К нам кто-то подошел. На меня упала тень. Незнакомец положил на землю рядом с Луи холщовую сумку.
— Завтра в восемь утра, шофер будет за воротами, сообщил он, подавая моему напарнику пачку банкнот по пятьсот тысяч, перехваченную резинкой. — Это за шофера.
На следующее утро мы выписались в восемь. У каждого была только дорожная сумка, да еще Луи повесил на плечо свою холщовую. Мы вышли за ворота. Машина уже ждала. Шофер открыл заднюю дверцу, и мы с Луи забрались в салон.
На подъезде к холмам извилистая, узкая дорога стала еще уже.
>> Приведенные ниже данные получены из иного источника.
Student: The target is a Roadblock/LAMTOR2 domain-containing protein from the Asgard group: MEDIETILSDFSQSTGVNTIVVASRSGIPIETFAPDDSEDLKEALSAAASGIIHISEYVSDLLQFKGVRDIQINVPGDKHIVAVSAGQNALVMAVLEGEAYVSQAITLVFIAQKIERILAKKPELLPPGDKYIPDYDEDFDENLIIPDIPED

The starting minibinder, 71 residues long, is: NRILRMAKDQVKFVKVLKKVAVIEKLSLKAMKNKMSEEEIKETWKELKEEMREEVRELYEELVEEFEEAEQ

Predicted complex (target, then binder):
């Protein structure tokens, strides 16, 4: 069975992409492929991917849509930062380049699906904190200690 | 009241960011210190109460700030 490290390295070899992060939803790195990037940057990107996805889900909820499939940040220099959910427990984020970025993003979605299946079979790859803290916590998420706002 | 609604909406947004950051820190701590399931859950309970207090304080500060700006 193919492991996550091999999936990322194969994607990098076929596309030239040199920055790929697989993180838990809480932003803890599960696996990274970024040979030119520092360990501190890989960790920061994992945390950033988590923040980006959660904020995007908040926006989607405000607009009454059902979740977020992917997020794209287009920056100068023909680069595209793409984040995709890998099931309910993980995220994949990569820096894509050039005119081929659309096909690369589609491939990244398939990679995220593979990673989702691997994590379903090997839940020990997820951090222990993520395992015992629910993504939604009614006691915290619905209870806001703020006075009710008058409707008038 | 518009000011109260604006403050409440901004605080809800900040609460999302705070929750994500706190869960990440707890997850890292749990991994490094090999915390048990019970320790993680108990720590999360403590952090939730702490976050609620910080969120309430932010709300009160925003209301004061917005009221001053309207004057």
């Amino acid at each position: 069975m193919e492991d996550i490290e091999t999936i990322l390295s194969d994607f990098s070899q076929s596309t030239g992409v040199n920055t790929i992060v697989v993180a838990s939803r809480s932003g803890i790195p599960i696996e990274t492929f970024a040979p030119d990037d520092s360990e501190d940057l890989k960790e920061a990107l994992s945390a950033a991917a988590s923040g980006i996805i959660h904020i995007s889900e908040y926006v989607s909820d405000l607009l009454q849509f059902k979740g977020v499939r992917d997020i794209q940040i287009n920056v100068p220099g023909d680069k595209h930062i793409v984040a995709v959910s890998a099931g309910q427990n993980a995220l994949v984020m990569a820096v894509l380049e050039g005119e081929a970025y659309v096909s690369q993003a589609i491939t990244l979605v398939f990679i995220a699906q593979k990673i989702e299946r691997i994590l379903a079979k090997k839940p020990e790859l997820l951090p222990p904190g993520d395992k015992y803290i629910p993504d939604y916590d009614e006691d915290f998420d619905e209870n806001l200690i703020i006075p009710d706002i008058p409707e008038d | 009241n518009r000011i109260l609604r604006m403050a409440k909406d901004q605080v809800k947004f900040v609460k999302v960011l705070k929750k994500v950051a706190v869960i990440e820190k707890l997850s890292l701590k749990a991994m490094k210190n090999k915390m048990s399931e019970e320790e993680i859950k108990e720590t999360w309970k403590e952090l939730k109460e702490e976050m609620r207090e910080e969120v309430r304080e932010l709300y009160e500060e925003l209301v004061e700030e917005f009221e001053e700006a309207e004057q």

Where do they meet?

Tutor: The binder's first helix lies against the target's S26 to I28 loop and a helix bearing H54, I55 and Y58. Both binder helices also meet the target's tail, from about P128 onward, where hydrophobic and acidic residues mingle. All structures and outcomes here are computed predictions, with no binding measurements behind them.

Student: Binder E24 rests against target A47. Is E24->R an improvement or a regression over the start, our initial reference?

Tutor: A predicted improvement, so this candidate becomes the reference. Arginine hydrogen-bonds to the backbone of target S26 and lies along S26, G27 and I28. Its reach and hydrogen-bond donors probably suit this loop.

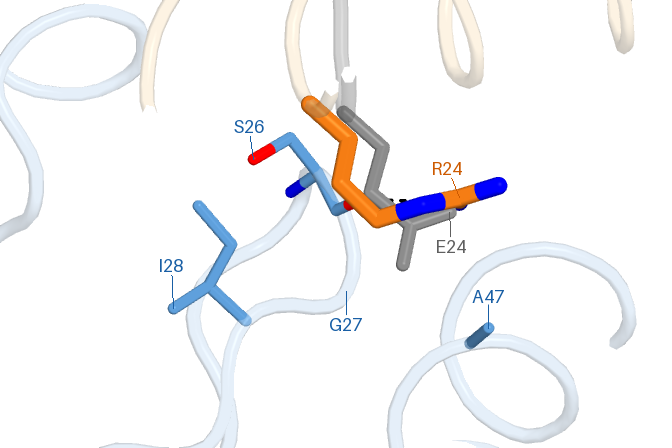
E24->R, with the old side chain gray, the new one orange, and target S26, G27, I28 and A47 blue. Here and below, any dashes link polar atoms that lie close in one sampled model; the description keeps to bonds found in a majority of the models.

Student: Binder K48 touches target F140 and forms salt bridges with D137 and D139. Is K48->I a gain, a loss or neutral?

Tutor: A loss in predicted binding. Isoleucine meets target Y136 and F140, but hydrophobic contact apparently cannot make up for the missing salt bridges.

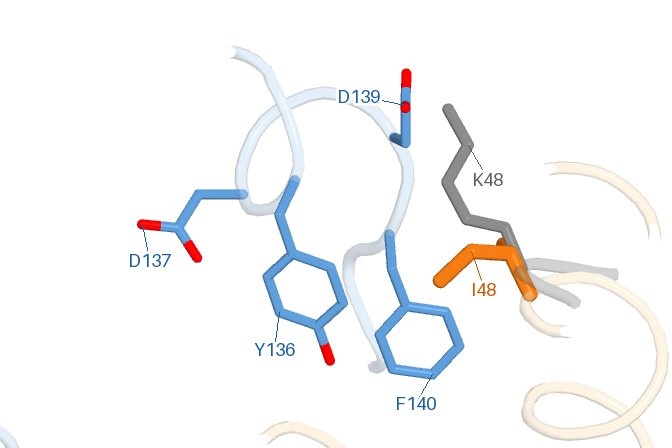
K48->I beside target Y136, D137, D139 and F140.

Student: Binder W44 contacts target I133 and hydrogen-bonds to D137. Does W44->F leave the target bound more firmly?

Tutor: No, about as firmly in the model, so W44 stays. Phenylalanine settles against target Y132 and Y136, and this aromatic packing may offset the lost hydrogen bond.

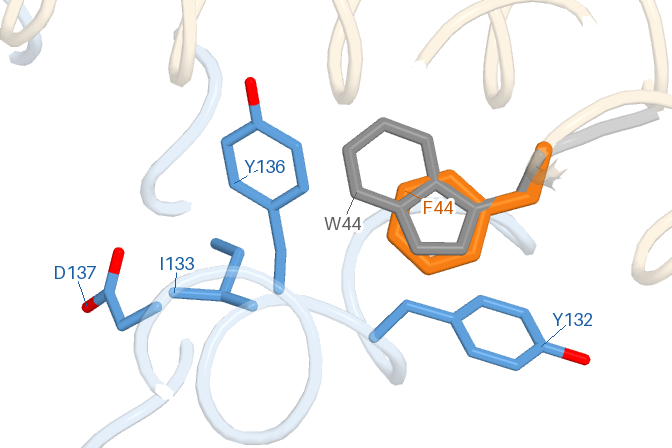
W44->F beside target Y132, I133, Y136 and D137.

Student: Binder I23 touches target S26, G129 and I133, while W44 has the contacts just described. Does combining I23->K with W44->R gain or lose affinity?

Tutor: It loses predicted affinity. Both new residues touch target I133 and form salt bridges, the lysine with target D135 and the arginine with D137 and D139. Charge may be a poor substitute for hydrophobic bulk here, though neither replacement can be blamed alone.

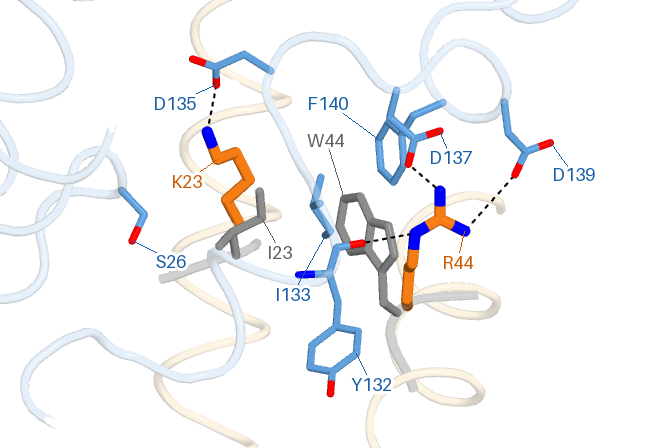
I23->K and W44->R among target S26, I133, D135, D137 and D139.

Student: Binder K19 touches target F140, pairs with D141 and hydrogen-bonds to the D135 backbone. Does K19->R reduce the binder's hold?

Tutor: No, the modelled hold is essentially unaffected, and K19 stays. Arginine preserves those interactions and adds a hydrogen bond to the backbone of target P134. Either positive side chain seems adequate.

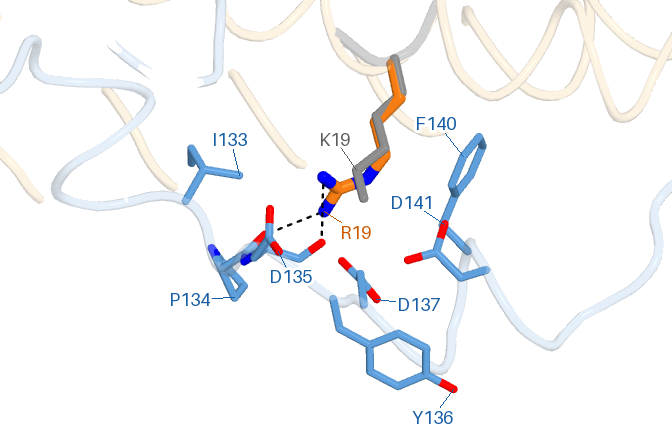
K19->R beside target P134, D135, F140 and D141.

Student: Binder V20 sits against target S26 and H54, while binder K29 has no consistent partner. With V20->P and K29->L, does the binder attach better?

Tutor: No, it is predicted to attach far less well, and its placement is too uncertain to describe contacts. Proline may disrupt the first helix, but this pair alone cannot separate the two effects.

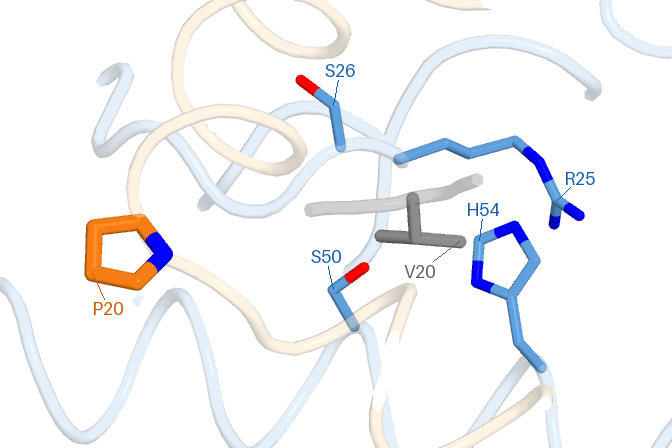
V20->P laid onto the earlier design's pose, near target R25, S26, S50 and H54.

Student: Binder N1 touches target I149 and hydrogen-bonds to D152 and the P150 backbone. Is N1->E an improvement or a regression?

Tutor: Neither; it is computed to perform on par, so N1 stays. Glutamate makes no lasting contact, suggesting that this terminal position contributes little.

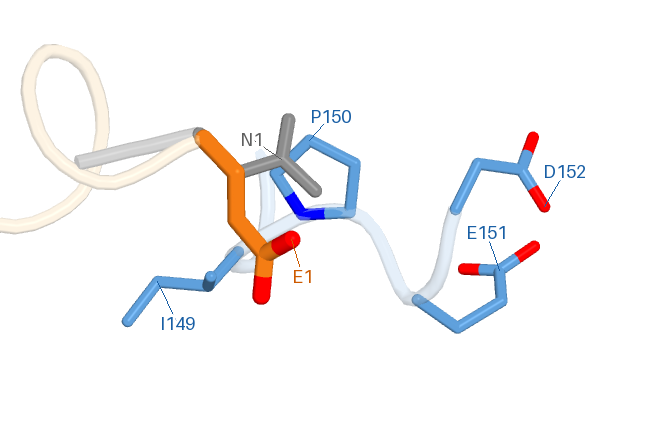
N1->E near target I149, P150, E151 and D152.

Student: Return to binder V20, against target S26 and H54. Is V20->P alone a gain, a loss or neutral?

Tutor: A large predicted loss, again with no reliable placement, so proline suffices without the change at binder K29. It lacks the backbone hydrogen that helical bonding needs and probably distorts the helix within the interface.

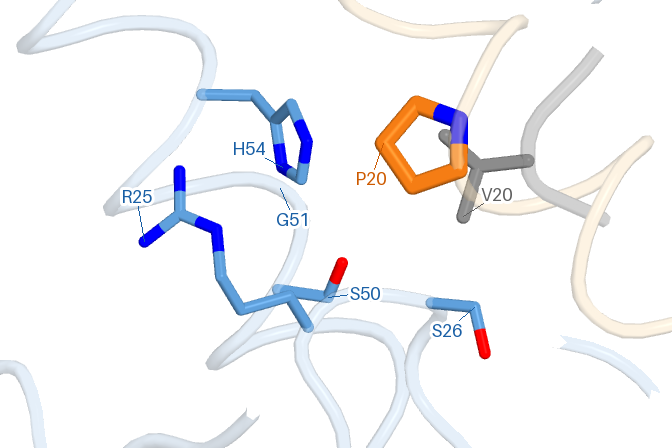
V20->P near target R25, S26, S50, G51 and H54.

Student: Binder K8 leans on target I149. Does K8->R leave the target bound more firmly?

Мы въехали в небольшой городишко под названием Пьяна дельи Альбанези. Мне уже доводилось здесь бывать. Одно из тех местечек — как Кастельвеккио ди Пулья, откуда родом мой дедушка и его братья, — где у макаронников похожие на мое имена.
Машина подкатила к узким воротам между двумя зданиями из старого, крошащегося камня.
Ворота были открыты. Луи вошел, я последовал за ним. Проход между домами вел к большому огороженному саду, такому древнему, неухоженному и заросшему, что он уже начал наступление на старинное строение, фасад которого был почти полностью покрыт густыми листьями расползшегося плюща. В деревянном кресле возле лестницы спал старик с открытым ртом и сложенными на коленях руками. Под руками лежало ружье. Рядом со стариком спал пес, похоже, ровесник хозяина, едва открывший один глаз при нашем приближении.
Дверь в дом была открыта, вторая, сетчатая, закрыта. Луи отступил в сторону. Я негромко постучал. Навстречу нам вышел преклонных лет священник. Увидев нас, он явно обрадовался. Мы обменялись рукопожатиями. Священник проводил нас в гостиную, где в уютном мягком кресле спал еще один старик. Из соседней комнаты доносились едва слышные звуки. Обычные, ничего не значащие, неспешные звуки кухни.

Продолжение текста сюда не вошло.